Suppose I have a normal distribution $A \sim \mathcal{N}(\mu,\sigma^{2})$ with a known cuttof point (percentile) on this distribution called $o$. Based on this point the distribution needs to be transformed which leads to a new distribution called $W$. Next, suppose $s$ equals a deterministic value. $o$ and $s$ are known in advance and do not need to be estimated.

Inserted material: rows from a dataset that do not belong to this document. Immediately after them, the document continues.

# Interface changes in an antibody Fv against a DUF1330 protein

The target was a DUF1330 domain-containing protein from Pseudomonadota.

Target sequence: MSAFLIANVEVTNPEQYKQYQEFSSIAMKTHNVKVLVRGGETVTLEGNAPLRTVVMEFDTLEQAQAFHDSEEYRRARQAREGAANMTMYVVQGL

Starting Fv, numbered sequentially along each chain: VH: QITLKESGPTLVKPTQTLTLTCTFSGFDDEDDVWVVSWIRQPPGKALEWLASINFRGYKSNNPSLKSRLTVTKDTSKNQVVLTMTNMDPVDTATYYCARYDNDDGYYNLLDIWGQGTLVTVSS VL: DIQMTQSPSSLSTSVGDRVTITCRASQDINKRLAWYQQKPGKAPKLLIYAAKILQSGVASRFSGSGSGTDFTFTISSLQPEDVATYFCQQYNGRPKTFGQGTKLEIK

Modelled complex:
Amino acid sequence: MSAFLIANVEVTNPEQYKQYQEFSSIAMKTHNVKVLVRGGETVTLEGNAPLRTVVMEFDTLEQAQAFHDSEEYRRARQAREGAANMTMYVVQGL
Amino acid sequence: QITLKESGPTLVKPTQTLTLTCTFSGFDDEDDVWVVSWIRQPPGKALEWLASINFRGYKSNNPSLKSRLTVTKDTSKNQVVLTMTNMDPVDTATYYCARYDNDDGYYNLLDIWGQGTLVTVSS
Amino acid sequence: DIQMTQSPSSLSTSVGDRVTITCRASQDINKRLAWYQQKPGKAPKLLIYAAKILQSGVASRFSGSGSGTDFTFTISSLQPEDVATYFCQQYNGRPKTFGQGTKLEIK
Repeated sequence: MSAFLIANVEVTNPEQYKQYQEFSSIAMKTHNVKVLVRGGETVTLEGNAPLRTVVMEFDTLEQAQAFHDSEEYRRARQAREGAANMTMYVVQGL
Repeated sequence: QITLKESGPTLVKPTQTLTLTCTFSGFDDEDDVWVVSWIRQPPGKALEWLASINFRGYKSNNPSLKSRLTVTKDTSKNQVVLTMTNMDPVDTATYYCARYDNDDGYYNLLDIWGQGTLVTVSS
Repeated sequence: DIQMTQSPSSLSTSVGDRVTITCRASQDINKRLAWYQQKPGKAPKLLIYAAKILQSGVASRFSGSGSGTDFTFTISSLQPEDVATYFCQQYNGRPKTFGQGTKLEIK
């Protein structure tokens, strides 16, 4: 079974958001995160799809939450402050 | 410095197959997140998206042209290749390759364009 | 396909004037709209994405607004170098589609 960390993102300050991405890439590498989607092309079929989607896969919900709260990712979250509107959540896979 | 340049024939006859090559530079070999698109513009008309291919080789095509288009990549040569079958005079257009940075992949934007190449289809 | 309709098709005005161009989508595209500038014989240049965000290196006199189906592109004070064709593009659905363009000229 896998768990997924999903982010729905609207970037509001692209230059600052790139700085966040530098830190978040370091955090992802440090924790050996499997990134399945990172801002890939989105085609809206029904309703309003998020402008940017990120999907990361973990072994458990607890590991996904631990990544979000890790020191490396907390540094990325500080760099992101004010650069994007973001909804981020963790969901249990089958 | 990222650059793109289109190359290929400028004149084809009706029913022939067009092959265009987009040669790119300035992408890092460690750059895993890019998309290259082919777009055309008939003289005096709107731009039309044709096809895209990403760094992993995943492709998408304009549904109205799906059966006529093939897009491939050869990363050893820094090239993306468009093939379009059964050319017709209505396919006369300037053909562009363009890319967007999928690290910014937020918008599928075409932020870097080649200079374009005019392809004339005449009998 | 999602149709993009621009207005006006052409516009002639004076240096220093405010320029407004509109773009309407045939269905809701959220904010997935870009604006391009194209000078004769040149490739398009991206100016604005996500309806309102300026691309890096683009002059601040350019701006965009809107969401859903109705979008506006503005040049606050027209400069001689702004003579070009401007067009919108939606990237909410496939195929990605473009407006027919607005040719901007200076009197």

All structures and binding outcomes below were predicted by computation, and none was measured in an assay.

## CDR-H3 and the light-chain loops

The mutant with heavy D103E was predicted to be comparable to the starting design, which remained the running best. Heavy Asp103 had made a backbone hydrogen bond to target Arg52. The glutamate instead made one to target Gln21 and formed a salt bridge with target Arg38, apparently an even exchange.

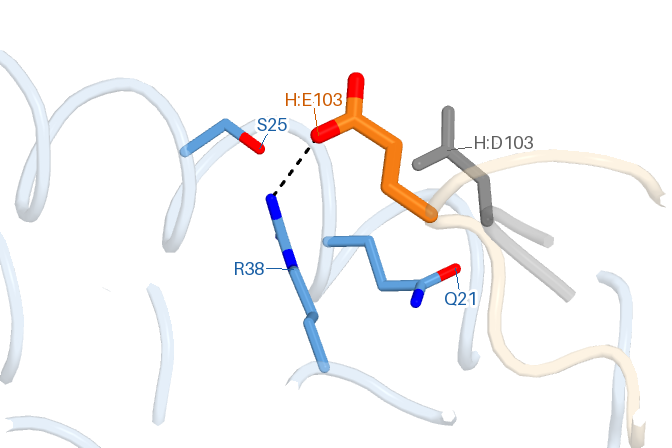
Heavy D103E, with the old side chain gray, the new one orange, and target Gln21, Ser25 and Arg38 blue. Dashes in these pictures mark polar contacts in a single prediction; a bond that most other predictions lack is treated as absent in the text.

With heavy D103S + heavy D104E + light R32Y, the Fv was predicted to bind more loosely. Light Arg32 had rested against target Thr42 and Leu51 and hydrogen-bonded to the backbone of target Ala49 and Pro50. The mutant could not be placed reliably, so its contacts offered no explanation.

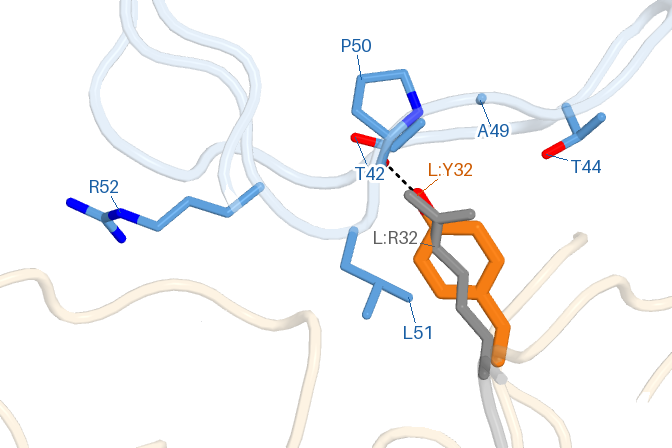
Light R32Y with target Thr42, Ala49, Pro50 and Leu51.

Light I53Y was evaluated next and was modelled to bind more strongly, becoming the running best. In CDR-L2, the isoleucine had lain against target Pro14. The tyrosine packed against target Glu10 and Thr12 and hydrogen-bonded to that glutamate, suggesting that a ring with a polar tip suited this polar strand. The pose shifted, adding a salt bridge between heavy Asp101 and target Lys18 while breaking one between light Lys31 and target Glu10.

The first part of $A \in [-\infty,o]$ becomes deterministic and equal to $o+s$, the second part $]o,+\infty]$ remains stochastic and is equal to a transformation of $A$ more specifically $\mathcal{N}(\mu+s,\sigma^{2})$
So summarised: $W = \begin{cases}o+s & \text{if } A \leq o \\ A+s & \text{if } A > o \end{cases}$
I want to find an expression for the pdf of $W$.
More specifically in my application A represents the arrival time distribution at a customer and $o$ represent the opening time at that customer. If you arrive to early you will have to wait before you can serve (service time is equal to $s$) the customer.
My current (unsuccesfull) solution approach for the case in which $\mu=10,\sigma=1,o=11,s=1$ is as follows I think W is the component mix: $W= P(A\leq o)*(o+s)+ P(A>o)*(A+s),$
I entered this in mathematica (see picture below)
Furthermore, I programmed a monte carlo simulation executing 100000 iterations. The new distribution has a mean equal to $12.08$ and a standard deviation equal to $0.26$.